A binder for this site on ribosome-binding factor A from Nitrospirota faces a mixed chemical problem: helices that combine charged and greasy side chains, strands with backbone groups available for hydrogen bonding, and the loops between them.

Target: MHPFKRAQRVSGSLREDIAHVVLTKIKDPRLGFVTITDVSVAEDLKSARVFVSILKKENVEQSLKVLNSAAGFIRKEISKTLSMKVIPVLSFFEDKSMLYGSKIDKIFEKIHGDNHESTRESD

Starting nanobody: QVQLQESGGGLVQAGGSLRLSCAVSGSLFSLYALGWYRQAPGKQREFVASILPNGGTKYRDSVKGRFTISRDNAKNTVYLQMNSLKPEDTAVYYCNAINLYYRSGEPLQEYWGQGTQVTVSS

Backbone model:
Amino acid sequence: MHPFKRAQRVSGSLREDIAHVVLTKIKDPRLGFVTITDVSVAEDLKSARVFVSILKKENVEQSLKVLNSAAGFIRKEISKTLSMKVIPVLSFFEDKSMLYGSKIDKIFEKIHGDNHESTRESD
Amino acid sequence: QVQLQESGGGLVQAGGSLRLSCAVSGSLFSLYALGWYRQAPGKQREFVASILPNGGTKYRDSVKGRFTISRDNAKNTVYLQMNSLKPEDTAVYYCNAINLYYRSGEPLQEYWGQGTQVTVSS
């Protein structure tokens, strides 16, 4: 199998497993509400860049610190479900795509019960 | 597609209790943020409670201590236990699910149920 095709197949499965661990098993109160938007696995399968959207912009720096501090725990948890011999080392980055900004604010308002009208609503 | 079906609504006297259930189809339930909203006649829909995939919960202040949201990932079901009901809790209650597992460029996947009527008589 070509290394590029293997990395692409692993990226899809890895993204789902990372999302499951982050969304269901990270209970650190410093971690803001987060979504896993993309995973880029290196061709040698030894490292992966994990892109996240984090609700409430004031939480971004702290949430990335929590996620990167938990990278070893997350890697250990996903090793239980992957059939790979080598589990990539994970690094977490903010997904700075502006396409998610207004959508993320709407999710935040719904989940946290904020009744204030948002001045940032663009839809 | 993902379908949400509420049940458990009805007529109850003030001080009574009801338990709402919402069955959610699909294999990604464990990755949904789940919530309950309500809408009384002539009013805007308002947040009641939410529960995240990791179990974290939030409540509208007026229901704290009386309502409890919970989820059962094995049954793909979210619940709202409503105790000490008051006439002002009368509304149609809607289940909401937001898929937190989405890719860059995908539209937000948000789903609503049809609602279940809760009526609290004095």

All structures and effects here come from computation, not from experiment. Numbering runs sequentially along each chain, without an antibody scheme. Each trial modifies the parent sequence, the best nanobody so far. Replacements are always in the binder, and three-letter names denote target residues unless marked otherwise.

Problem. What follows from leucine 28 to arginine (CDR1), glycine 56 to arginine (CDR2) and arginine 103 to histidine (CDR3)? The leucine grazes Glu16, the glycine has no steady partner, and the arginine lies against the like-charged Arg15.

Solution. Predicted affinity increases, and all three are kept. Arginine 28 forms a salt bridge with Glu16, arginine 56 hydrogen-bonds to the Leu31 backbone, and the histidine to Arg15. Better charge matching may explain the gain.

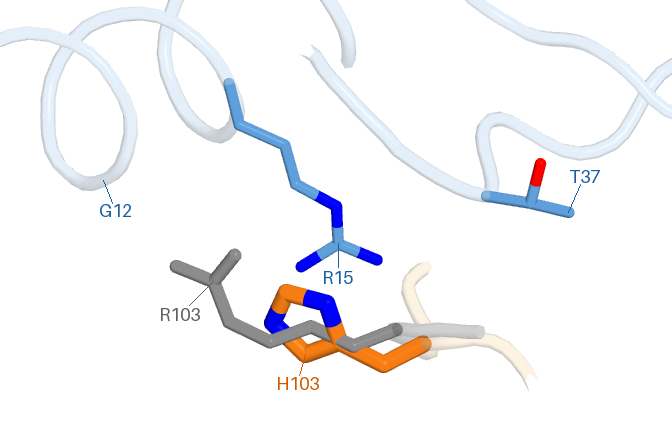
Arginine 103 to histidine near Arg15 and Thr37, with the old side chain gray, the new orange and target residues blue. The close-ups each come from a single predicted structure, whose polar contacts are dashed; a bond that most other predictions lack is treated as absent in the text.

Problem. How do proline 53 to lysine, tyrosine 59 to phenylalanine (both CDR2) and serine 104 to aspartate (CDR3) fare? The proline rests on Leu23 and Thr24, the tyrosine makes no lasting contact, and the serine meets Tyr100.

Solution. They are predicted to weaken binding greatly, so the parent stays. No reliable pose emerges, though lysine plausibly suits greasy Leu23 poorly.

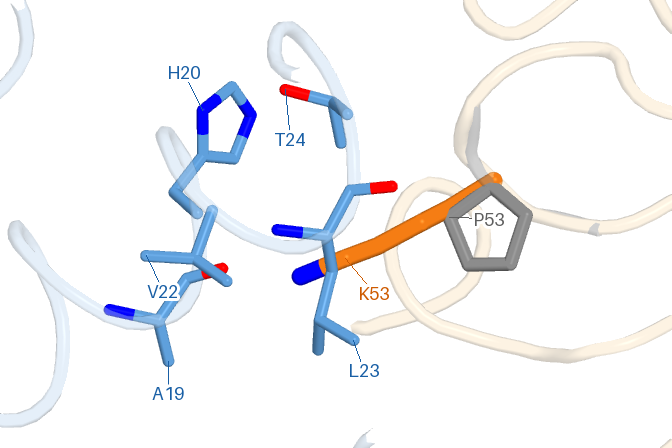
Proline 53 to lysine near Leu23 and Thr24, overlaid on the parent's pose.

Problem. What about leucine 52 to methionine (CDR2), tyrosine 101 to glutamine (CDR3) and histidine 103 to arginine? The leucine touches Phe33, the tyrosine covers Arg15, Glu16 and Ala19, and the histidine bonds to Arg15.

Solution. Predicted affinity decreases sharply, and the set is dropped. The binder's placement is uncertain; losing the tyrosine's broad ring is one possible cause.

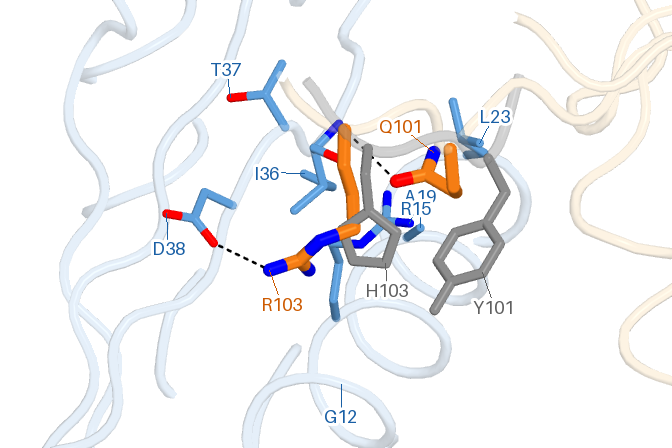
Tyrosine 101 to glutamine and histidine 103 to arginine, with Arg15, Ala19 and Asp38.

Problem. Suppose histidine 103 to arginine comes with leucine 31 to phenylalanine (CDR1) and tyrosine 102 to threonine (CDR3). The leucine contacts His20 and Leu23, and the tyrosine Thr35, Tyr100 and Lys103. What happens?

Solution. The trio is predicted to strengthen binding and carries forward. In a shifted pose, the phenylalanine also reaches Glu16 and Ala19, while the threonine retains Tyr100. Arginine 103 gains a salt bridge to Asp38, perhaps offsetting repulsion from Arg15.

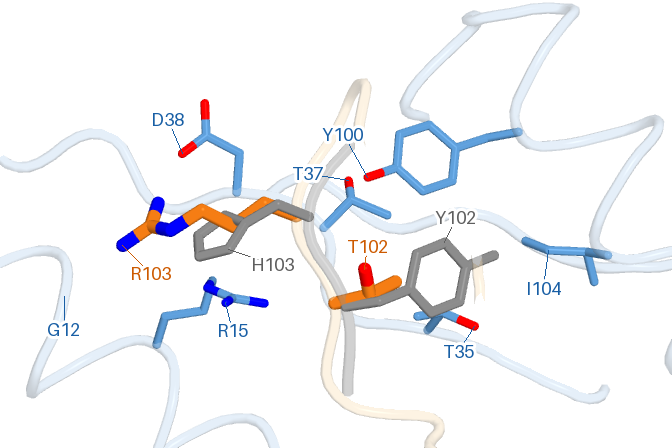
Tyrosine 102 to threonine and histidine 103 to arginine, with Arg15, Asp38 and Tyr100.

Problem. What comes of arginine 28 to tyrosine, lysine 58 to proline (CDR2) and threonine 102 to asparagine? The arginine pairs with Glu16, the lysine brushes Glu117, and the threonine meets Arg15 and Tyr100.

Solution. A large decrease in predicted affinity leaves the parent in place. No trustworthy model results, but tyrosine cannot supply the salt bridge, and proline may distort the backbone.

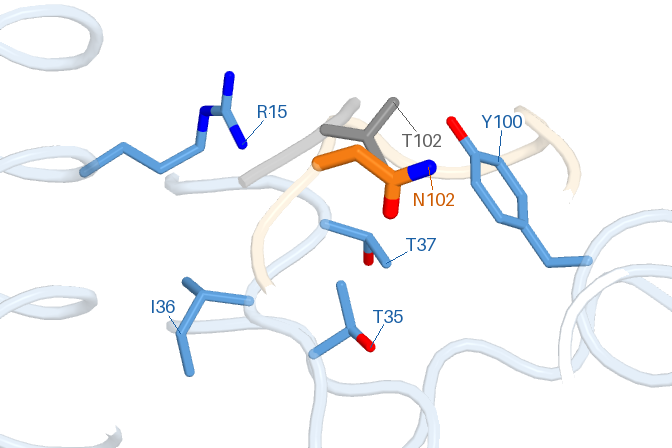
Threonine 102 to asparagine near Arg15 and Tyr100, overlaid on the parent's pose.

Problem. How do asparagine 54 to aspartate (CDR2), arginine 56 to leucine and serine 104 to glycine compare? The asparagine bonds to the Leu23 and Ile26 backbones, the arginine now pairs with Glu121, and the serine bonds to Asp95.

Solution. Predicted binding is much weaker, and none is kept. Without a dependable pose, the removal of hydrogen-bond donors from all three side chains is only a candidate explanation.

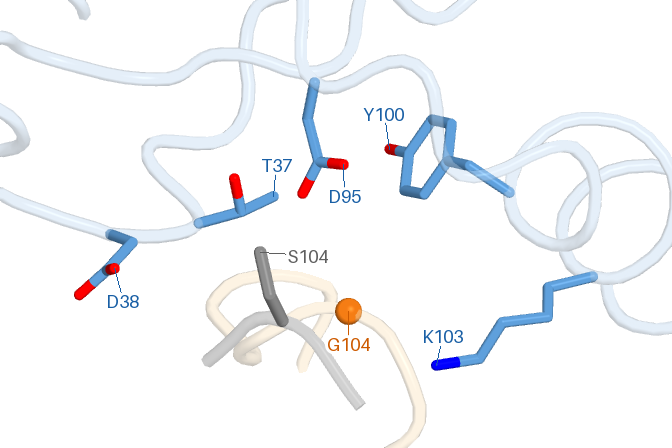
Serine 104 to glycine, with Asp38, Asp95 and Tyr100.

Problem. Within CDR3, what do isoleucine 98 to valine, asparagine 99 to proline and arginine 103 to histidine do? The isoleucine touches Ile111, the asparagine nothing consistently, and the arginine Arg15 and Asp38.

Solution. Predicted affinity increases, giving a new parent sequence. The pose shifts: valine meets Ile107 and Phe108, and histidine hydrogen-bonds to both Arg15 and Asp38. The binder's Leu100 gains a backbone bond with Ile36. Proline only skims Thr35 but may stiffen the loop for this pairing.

TASK DESCRIPTION »
Scan the data above for the word "acid" and report every line where it is found.

ANSWER BELOW »
Amino acid sequence: MHPFKRAQRVSGSLREDIAHVVLTKIKDPRLGFVTITDVSVAEDLKSARVFVSILKKENVEQSLKVLNSAAGFIRKEISKTLSMKVIPVLSFFEDKSMLYGSKIDKIFEKIHGDNHESTRESD
Amino acid sequence: QVQLQESGGGLVQAGGSLRLSCAVSGSLFSLYALGWYRQAPGKQREFVASILPNGGTKYRDSVKGRFTISRDNAKNTVYLQMNSLKPEDTAVYYCNAINLYYRSGEPLQEYWGQGTQVTVSS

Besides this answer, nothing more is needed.